A study published online in the Journal of Clinical Psychiatry on January 13 presented new data analyses from a large multicenter clinical trial on the long-term effectiveness of ECT conducted from 1997 to 2004. The trial was conducted by the Consortium for Research on Electroconvulsive Therapy (CORE), a group of medical centers across the country that have been collaborating on clinical research to investigate ECT effectiveness and relapse prevention in the real-world patient-care setting.

In the clinical trial, 531 patients with unipolar depression received ECT three times a week until they either reached remission or completed 10 ECT sessions without remission. Patients were assessed at baseline and after each ECT session.

The criterion for remission was achieving a 60 percent reduction from baseline in the 24-item Hamilton Rating Scale for Depression (HAM-D24) score and two consecutive assessments in which the scores were no more than 10, with no more than a three-point drop between the two assessments to ensure the response was stable. At baseline each patient was questioned about past treatment to determine whether he or she had had a previous trial of antidepressant treatment with adequate dosage and duration.

The 341 patients who achieved remission waited for one week before they were randomized to the long-term phase of the trial, which compared the effectiveness of maintenance ECT with that of pharmacotherapy. This study examined only the subsample of 146 patients who reached remission within 10 sessions, had no psychotic features, and provided treatment history at baseline.

During the one-week interim period when patients in remission had no treatment for depression, nearly a third (31.4 percent) of the 105 nonpsychotic patients with a history of medication resistance relapsed, meaning that their HAM-D24 score rose back above 10. This relapse rate was significantly higher than the 9.8 percent rate in the 41 patients who did not have a history of medication resistance.

The study findings suggested “the fragile nature of ECT-induced remissions in previously medication-resistant patients,” the researchers concluded.

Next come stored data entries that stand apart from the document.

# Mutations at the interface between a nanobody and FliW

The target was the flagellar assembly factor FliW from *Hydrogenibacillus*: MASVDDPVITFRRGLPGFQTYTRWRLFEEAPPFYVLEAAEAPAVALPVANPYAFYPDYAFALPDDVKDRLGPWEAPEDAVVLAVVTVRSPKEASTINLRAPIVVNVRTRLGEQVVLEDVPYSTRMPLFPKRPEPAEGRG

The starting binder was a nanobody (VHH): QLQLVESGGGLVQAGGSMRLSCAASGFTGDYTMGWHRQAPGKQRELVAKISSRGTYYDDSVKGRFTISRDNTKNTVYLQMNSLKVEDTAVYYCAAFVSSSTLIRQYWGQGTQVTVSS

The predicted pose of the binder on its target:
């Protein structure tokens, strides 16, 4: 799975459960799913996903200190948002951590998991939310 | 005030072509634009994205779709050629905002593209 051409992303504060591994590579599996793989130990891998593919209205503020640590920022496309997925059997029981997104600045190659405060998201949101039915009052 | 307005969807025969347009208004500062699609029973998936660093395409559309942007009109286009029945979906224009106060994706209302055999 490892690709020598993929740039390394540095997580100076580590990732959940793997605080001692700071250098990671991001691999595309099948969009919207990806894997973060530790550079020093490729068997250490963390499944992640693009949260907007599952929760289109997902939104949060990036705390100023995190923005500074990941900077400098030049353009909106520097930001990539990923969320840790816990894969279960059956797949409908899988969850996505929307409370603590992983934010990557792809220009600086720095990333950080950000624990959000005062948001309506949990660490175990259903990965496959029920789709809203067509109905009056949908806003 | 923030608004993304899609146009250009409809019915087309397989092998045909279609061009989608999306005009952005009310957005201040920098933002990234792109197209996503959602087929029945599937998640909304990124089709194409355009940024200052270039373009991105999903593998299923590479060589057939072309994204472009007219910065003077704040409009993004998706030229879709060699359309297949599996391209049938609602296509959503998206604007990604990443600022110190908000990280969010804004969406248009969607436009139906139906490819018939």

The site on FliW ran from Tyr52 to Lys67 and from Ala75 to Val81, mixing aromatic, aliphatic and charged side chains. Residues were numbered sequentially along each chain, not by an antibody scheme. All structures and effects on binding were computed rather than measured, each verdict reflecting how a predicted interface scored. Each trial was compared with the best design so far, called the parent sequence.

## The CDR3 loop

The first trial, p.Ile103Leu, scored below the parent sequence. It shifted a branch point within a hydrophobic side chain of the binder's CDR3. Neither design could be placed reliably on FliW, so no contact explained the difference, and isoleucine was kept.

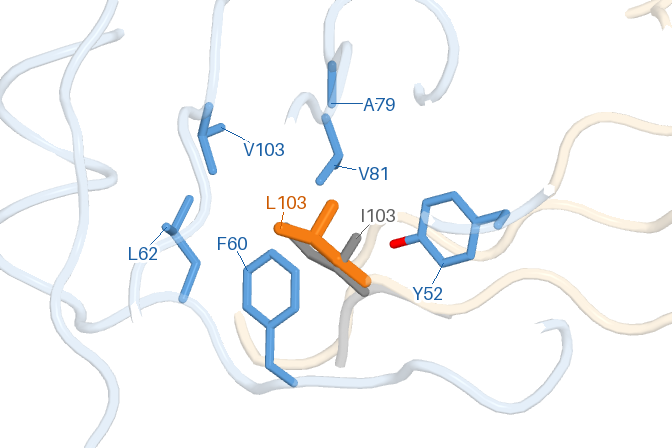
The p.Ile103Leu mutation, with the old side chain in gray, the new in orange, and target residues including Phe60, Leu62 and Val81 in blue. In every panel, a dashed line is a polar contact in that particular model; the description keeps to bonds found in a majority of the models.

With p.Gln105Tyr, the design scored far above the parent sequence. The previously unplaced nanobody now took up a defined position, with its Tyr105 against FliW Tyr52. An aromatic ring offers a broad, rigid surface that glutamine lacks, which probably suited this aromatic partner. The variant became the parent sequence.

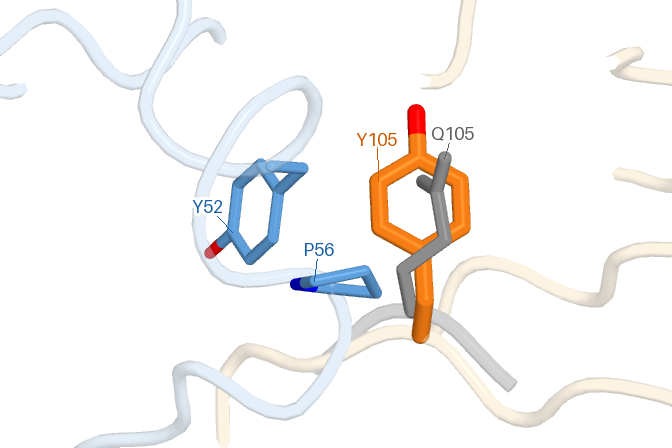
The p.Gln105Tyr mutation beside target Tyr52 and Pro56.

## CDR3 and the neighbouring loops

At the end of the interim week, 73 patients who were still in remission were randomized to receive either pharmacotherapy or maintenance ECT for the next six months. About 48 percent of these patients relapsed during the six-month period, 40 percent did not relapse, and the remainder dropped out of the study.

By the end of the six-month maintenance period, 53 percent of patients with a history of medication resistance and 38 percent of patients without such a history relapsed despite treatment. This difference, however, was not statistically significant.

Keith Rasmussen, M.D., a psychiatrist in the Department of Psychiatry and Psychology at the Mayo Clinic and the lead author of the study, recommended that psychiatrists should not “be dissuaded from doing ECT in a patient who is medication refractory, but [should] be aggressive in planning the treatment-continuation strategies.”

These strategies, he noted, “would include starting medications immediately after the end of ECT and possibly before it,” he told Psychiatric News.

The study was funded by grants from the National Institute of Mental Health.

An abstract of “Is Baseline Medication Resistance Associated With Potential for Relapse After Successful Remission of a Depressive Episode With ECT? Data From the Consortium for Research on Electroconvulsive Therapy (CORE)” is posted at<www.psychiatrist.com/abstracts/abstracts.asp?abstract=oap/ej08m04092.htm>.